那人好似走了过来,还绕到他们前面了,嘻声道:“怎么不能是我?”
“你想送死,我却没有功夫收尸,”封不雀皱着眉头,语气很不耐烦,“烦请阁下让个道。”
那人似乎是笑了,笑得很嚣张,还有扇子打开的声音。
片刻后,扈燕听见他说:“封大侠未免太过自信了些,那日我是不与你打,若是真正切磋起来,还指不定谁输谁赢呢!”
那人离得越近,声音便越发清晰,直到这句说完,扈燕听到最后那个“呢”字往上扬起的语调,才恍然大悟,听出了这是谁的声音。
扈燕连忙推开封不雀,从他怀里钻了出来,只见他跟封不雀面前站着一位年轻公子,这公子身着华服,鼻高唇薄,一双丹凤眼又长又细,长得极为好看。

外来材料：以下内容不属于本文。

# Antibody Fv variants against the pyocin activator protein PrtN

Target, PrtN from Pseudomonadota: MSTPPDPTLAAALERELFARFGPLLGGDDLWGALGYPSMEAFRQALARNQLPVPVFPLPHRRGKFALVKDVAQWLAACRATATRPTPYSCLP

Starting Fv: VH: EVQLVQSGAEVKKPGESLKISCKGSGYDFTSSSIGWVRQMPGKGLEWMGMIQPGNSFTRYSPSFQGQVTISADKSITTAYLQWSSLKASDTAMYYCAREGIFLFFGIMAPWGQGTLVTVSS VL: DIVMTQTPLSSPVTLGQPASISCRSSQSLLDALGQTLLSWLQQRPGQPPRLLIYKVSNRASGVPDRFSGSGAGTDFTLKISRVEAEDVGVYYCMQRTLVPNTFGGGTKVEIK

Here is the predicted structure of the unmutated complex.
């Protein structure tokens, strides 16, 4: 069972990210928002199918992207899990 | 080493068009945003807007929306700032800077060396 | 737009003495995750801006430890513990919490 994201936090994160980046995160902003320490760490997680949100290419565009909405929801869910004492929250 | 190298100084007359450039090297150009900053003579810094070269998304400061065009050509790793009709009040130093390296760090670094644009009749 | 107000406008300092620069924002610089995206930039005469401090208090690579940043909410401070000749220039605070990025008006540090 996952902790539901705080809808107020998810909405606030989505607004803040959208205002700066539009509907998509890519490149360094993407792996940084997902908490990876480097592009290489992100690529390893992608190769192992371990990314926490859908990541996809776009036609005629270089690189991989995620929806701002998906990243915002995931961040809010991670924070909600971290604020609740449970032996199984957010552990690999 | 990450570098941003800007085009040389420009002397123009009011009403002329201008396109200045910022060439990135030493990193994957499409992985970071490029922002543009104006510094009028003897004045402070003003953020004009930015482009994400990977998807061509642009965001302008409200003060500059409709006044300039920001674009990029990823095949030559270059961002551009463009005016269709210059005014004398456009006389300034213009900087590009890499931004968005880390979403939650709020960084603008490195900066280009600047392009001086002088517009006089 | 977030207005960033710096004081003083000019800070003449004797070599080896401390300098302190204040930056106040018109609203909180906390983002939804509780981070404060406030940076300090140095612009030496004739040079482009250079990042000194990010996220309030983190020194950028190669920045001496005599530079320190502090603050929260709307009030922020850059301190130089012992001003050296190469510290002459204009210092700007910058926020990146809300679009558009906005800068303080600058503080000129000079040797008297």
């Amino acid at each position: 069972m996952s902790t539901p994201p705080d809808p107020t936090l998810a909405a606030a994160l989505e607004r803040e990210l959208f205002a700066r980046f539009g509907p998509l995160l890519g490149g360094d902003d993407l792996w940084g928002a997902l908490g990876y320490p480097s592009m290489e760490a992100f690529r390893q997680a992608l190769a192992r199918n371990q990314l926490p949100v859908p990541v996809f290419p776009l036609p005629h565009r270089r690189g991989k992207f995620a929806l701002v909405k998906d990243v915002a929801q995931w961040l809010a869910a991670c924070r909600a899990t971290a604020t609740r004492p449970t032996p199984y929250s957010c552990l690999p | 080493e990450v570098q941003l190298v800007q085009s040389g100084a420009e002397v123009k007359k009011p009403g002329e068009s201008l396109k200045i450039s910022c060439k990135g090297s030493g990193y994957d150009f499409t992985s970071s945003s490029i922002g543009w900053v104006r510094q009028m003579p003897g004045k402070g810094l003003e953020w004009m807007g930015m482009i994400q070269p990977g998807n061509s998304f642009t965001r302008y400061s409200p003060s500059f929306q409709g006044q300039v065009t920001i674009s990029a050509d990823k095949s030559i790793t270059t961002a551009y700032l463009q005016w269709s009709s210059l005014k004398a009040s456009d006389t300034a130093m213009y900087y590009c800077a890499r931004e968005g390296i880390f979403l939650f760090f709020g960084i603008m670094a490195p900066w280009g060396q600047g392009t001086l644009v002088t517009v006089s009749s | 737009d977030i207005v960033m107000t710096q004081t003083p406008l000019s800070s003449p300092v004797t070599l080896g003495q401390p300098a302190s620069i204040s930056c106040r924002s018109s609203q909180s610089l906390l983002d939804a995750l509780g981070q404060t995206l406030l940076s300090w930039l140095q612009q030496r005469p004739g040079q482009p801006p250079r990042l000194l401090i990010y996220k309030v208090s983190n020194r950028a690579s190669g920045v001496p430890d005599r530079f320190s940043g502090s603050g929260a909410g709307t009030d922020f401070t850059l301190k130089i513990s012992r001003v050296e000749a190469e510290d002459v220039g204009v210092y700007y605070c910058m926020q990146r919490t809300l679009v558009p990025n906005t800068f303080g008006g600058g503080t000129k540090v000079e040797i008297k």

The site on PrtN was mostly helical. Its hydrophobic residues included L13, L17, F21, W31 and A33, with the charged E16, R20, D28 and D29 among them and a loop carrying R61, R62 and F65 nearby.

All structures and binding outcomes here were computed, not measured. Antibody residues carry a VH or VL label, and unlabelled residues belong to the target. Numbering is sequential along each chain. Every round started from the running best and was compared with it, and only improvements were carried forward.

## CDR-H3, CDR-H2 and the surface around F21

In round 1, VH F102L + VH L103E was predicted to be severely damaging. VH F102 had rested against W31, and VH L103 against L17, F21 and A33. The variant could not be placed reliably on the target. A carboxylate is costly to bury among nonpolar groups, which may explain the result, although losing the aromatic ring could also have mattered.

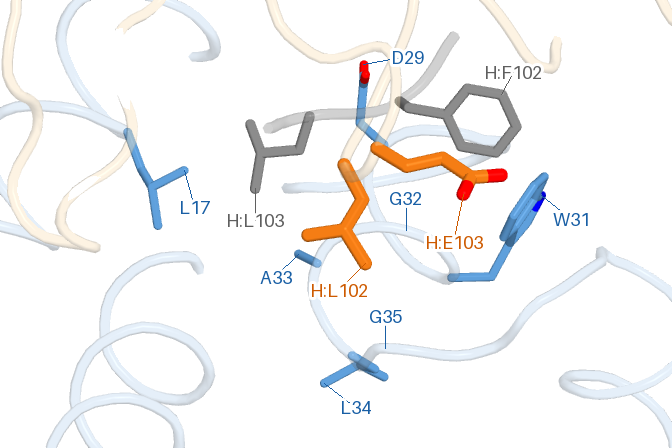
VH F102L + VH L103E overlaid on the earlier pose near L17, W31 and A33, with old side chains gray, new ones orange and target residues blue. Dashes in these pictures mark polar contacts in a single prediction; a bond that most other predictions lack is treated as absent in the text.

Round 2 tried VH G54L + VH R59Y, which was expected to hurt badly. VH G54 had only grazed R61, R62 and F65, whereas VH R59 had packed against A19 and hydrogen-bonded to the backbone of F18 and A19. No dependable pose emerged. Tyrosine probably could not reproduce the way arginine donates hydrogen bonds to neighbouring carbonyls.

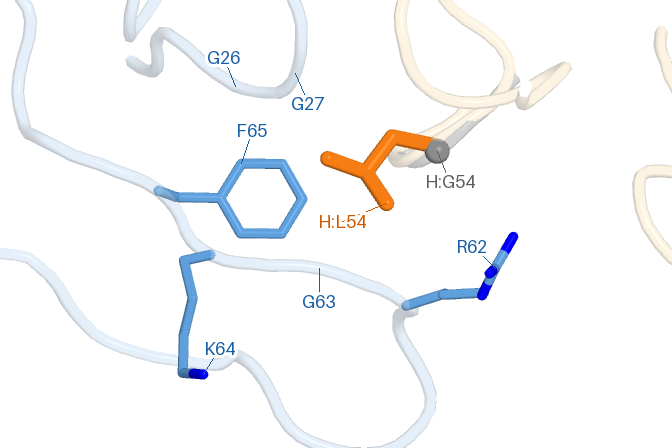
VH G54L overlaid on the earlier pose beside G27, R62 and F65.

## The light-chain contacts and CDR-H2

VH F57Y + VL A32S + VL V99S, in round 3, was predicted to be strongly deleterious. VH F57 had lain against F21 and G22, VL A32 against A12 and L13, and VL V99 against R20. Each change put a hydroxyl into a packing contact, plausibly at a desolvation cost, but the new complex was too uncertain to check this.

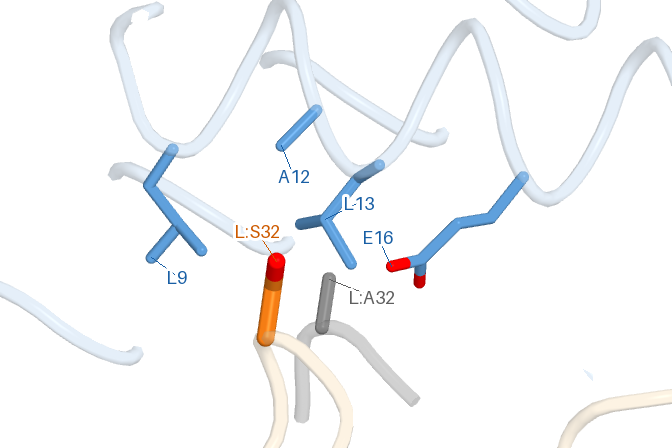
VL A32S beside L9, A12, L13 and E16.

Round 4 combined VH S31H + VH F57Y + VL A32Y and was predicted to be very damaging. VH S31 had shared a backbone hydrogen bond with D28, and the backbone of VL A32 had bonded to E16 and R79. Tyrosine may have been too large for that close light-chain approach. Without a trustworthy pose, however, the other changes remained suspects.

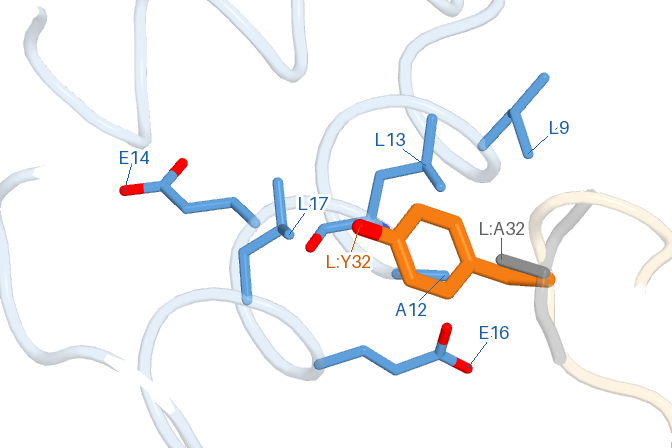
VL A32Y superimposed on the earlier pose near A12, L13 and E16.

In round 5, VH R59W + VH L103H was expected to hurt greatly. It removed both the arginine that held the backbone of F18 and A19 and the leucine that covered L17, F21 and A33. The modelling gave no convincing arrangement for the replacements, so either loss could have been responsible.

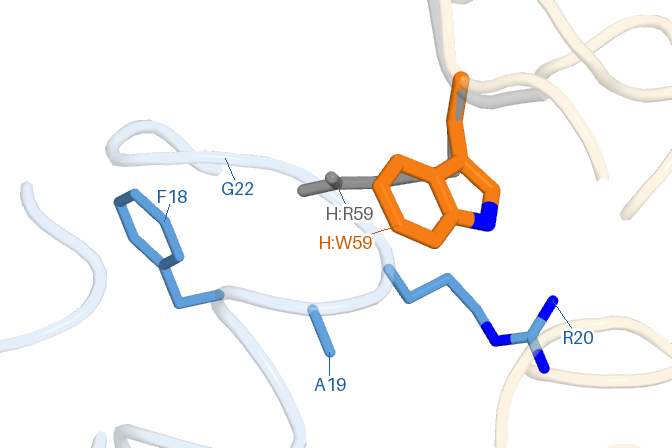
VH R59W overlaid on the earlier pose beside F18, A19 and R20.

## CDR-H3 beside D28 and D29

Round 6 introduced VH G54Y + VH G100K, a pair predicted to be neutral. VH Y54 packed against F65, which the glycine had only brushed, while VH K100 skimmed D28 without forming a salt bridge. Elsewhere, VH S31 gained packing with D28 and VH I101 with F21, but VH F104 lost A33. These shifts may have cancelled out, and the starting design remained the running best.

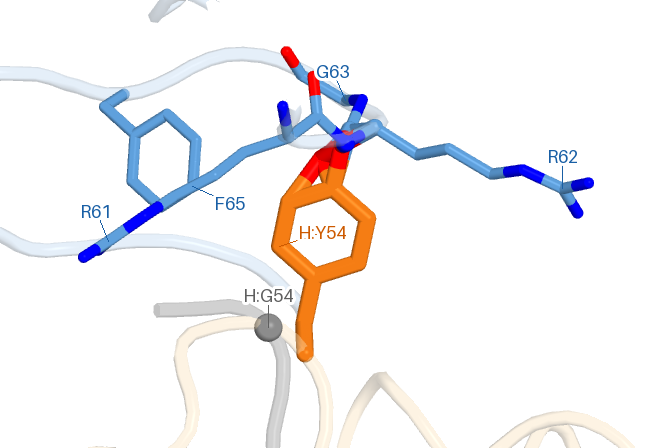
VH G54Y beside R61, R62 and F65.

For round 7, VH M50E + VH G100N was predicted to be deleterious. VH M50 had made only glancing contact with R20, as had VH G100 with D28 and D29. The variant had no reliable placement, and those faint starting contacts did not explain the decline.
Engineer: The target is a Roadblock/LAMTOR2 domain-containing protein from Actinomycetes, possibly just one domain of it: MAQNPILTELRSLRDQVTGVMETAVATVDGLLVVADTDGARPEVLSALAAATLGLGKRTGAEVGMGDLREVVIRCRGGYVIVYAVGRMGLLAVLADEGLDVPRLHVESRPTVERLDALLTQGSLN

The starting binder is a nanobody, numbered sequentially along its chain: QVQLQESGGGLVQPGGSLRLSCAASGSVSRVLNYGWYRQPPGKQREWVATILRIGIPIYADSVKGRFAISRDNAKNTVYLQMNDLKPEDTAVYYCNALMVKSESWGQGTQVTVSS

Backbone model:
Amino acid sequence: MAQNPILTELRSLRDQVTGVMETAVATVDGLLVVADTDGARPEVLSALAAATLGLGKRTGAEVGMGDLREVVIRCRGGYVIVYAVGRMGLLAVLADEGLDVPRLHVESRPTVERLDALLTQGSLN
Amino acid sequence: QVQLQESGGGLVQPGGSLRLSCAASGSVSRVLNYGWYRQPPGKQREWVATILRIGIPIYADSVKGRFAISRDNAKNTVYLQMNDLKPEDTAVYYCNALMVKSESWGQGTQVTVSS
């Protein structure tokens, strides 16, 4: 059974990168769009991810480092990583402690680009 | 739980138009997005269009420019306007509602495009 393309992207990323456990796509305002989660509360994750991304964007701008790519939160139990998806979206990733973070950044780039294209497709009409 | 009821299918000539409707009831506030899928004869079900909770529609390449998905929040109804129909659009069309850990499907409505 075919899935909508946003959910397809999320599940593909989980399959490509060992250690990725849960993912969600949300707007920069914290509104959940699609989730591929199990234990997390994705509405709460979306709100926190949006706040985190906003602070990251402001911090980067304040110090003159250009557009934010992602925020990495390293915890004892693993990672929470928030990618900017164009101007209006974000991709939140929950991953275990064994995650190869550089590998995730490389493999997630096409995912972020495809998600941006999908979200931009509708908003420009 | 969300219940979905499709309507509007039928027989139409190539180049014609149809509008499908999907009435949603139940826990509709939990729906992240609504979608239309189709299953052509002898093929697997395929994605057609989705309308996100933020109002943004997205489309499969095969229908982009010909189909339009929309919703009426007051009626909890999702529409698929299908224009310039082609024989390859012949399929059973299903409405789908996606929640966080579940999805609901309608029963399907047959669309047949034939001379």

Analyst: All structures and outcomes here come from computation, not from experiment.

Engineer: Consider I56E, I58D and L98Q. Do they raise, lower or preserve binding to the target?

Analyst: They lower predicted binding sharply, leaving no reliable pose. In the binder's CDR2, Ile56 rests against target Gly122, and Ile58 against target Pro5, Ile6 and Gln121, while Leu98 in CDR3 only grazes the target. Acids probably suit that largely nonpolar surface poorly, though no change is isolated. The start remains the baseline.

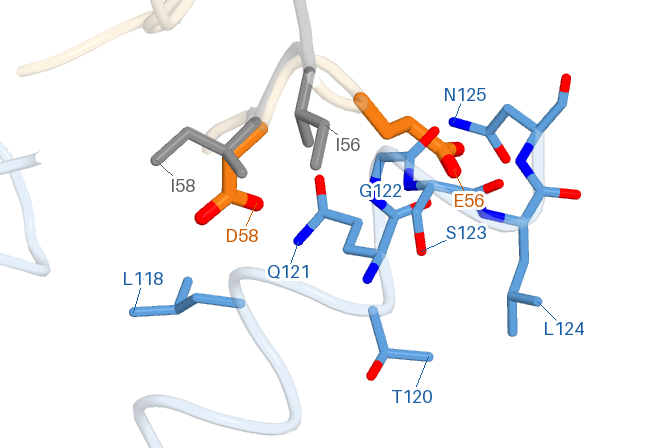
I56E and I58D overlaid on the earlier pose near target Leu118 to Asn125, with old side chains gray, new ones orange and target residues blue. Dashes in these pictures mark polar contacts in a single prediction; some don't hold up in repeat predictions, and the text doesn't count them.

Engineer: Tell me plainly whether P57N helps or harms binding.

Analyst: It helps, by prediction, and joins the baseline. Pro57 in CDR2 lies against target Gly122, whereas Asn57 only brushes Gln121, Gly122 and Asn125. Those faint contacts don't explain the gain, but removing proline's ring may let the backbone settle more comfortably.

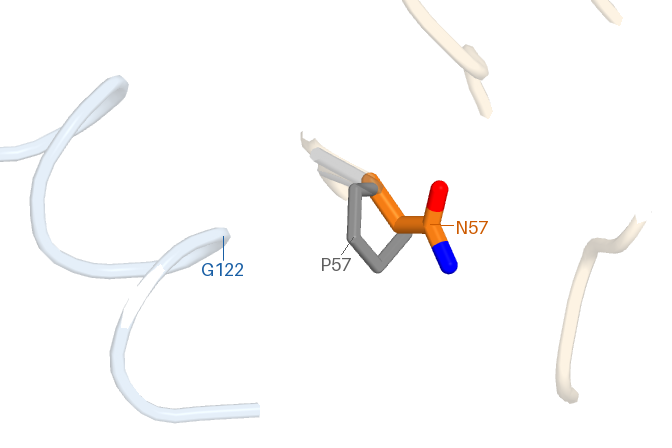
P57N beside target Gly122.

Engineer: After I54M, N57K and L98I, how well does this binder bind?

像这么好看的男子,无论是人间还是妖界,也就那么一二个,断不会认错了。
扈燕张了张唇,轻轻喊他:“秋……秋来?”
封不雀本来被他推得发懵,这时回神过来,又听他这么叫人,眉头都锁在一块了。
可惜扈燕他乡遇故知,已经无从顾及其他,又叫了一声,便说:“果然是你!”
宋秋来这时候也认出扈燕了,又惊又喜,上前两步,唤道:“阿青?你怎么在这里?”
阿青,阿青,居然亲近得连ru名都唤上了。
扈燕兴奋得不行,想往他身上扑过去,却被封不雀手一伸,抓住领口提了回来。
扈燕伸长手很是滑稽的在空气里划了两下,方想起封不雀,便对宋秋来说:“原来你也认识风扬啊?这可真是……真是……”
扈燕“真是”了半天,也没能想到漂亮的场面话。
宋秋来却是顿了顿,跟着他重复了一声:“风扬?”
“对啊!你刚才不是还‘风大侠’‘风大侠’的叫他了吗?”扈燕把封不雀推到他面前,“风扬,风大侠,我的朋友。”
言罢又对封不雀说:“宋秋来,也是我的朋友。”
他扒着封不雀的肩头踮起脚,附耳补了一句:“他是狼王的儿子,很厉害的。”
封不雀摸了摸鼻子,没有说话。
宋秋来却是笑了,然后说:“啊,原来你是说封——”
他特意把这个“封”字拖得很长,然后斜着眼去看封不雀,封不雀的眼风也扫了过来,带着威胁的意味。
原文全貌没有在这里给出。